In an effort to conduct our research in an ethically responsible manner, we used cell cultures rather than live animals for our initial tests (in accordance with the 3Rs principle defined by the Canadian Council on Animal Care). In anticipation of future testing in mouse models of stroke or traumatic brain injury, we have begun writing animal welfare protocols and initiated a discussion about obtaining consent for animal trials with the veterinarian at the Canadian Centre for Behavioural Neuroscience, Isabelle Gauthier, who is also a member of the University of Lethbridge's Animal Welfare Committee.

Collaboration with Public Health Agency of Canada

The University of Lethbridge iGEM team collaborated with members of the Public Health Agency of Canada (PHAC) Center for Biosecurity. One of our members, Suneet Kharey, travelled to Ottawa in October and presented did two presentations. The first presentation was regarding biosafety and biosecurity issues revolving around iGEM and other synthetic biology projects. The second presentation was on our past and current iGEM project, as well as an emphasis on safety regarding misuse of synthetic biology projects. The presentation was attended by over 70 participants (in person and via WebEx) from PHAC, Health Canada, and other departments including Environment Canada, Fisheries and Oceans, Foreign Affairs Trade and Development, and the Canadian Institutes of Health Research (CIHR). During the conference, it became evident that there is a growing concern over the decreasing costs of DNA synthesis and the potential impact on public safety. In a controlled environment, the exploitation of DNA synthesis technology was demonstrated by the successful reconstruction of the Spanish Influenza Virus in 2005 [3]. It is nearly a decade since and the cost of DNA synthesis has decreased significantly and will continue to decline as technology is continually revolutionized [4].

Currently, a very hot topic is the potential of dual-use. Following the presentations by Suneet Kharey and Kathrina Yambao (Policy Analyst for the Center of Biosecurity, PHAC) a discussion occurred regarding current policies concerning synthetic biology. We discussed the risks and safety about doing synthetic biology in an institutional and/or professional environment and how this differs from do it yourself (DIY) labs. It was evident that policies and regulations need to be kept up to date with the current state and evolution of synthetic biology.

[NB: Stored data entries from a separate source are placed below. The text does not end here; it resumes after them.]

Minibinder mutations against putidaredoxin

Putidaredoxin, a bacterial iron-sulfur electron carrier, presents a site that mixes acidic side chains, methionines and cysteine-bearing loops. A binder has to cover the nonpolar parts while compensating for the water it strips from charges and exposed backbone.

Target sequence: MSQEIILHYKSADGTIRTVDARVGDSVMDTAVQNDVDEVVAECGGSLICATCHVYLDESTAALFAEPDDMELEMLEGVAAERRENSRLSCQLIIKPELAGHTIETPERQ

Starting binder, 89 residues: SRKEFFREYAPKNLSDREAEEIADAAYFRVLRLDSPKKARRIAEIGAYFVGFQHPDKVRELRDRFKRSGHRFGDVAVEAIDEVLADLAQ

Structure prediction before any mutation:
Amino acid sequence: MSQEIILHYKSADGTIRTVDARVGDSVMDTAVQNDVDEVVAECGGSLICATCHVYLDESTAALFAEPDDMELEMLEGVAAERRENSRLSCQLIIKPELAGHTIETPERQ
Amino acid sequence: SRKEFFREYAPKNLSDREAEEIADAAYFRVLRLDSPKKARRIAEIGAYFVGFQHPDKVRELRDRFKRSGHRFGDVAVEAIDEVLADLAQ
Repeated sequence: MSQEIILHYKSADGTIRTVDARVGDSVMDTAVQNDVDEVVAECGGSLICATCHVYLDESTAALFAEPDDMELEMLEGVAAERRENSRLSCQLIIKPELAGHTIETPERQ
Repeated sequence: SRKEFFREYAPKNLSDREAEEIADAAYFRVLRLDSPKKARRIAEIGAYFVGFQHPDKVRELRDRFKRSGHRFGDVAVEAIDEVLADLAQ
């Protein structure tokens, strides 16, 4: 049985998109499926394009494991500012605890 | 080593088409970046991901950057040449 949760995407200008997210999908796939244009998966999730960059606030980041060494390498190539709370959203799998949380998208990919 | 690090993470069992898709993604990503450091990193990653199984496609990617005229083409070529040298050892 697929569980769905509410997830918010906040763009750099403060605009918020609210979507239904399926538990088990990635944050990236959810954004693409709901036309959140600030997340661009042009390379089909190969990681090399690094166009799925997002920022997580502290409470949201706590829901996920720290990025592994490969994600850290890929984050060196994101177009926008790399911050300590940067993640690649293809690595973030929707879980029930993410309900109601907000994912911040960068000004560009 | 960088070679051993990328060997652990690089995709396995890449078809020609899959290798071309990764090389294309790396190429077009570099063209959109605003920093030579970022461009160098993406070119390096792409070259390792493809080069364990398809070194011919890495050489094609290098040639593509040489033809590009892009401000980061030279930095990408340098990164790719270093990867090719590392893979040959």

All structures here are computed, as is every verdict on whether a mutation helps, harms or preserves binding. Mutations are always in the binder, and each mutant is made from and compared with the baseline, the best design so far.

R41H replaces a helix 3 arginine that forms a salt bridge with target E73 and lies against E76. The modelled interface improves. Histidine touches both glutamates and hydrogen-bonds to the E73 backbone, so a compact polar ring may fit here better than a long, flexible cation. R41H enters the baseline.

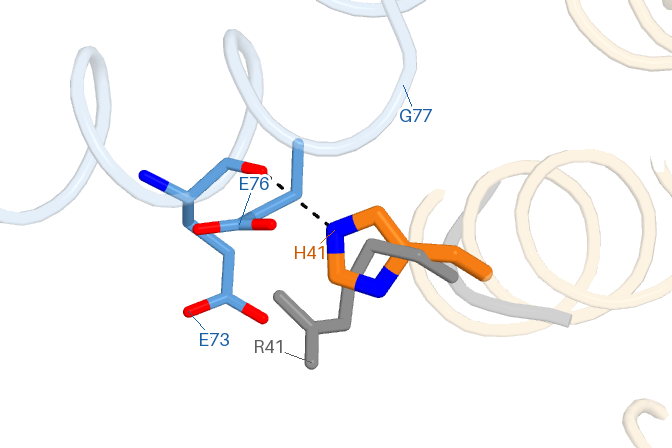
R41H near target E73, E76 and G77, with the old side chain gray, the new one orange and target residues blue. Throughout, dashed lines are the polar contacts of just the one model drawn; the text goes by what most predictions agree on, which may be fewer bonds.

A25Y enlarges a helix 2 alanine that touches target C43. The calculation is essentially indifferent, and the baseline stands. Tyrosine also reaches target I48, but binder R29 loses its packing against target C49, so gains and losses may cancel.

Overall, there was excellent discussion and we were able to develop the beginnings of a working relationship with PHAC. We have given very valuable feedback regarding the formation of the iGEM Safety Form as well as potentially hosting an annual Policies and Practices related iGEM conference for Canadian teams.

References

[1] Hinze, A. & Stolzing, A. (2012). Microglia differentiation using a culture system for the expansion of mice non-adherent bone marrow stem cells. Journal of Inflammation, 9, 12.

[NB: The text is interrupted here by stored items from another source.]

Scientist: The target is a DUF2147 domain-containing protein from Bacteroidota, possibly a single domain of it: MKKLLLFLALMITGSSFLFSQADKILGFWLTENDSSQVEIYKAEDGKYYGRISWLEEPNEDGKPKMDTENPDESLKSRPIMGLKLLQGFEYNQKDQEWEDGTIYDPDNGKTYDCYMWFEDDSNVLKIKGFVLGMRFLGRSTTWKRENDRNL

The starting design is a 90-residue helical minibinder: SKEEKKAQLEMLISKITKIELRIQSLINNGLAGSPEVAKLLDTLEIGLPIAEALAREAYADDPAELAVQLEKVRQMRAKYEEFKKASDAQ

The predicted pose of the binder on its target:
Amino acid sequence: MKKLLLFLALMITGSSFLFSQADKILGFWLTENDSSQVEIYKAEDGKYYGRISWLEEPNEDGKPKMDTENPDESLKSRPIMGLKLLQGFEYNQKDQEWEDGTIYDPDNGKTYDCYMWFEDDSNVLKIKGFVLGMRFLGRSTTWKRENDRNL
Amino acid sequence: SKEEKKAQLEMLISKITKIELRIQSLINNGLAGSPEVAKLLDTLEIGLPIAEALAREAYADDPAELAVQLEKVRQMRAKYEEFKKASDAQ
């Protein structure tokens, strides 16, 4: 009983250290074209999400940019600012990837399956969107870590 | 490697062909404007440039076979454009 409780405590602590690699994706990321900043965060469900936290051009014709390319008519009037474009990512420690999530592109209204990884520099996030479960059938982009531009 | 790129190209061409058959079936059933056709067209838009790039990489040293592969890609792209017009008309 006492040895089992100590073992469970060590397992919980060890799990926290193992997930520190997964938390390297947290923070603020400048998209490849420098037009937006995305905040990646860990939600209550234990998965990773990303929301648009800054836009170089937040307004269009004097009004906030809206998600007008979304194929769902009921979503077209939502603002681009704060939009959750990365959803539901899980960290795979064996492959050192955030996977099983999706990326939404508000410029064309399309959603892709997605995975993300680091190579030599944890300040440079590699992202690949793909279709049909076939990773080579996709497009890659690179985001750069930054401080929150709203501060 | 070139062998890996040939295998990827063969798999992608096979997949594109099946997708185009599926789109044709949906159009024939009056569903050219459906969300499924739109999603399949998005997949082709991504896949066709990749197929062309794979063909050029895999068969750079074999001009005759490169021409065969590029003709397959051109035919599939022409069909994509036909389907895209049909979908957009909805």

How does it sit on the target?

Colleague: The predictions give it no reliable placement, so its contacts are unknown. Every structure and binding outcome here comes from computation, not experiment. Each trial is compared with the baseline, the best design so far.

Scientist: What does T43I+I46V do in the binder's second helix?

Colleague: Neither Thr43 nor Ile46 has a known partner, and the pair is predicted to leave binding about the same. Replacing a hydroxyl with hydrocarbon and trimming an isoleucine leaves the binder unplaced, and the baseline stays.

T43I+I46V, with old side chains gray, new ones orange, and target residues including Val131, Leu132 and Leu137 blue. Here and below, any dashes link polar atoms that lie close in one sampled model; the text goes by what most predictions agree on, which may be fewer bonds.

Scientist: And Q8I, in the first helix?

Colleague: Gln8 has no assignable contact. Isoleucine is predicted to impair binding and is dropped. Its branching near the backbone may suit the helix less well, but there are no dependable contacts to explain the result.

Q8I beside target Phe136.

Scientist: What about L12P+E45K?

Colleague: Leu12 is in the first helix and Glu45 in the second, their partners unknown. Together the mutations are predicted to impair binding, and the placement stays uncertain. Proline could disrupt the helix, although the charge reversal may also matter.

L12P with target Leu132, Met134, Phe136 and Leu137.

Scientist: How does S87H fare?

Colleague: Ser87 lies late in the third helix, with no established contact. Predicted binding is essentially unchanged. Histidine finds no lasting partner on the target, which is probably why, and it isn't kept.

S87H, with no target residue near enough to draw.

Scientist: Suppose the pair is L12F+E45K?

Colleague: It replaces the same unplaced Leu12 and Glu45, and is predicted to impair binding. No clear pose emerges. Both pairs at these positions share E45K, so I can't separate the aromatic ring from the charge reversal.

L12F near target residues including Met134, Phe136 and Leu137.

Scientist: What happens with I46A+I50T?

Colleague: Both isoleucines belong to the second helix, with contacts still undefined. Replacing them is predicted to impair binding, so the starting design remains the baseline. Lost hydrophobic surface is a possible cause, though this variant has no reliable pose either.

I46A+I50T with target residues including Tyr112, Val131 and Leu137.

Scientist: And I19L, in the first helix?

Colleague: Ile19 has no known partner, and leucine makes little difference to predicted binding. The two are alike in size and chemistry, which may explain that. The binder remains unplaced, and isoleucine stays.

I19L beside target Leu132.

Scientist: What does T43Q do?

[2] World Health Organization. (2014). Microbial resistance: global report on surveillance. Retrieved from http://www.who.int/drugresistance/documents/surveillancereport/en/

[3] Tumpey, T.M. (2005). Characterization of the Reconstructed 1918 Spanish Influenza Pandemic Virus. Science, 310, 77-80.

[4] Bügl, H (2007). DNA synthesis and biological security. Nature Biotechnology, 25, 627-629.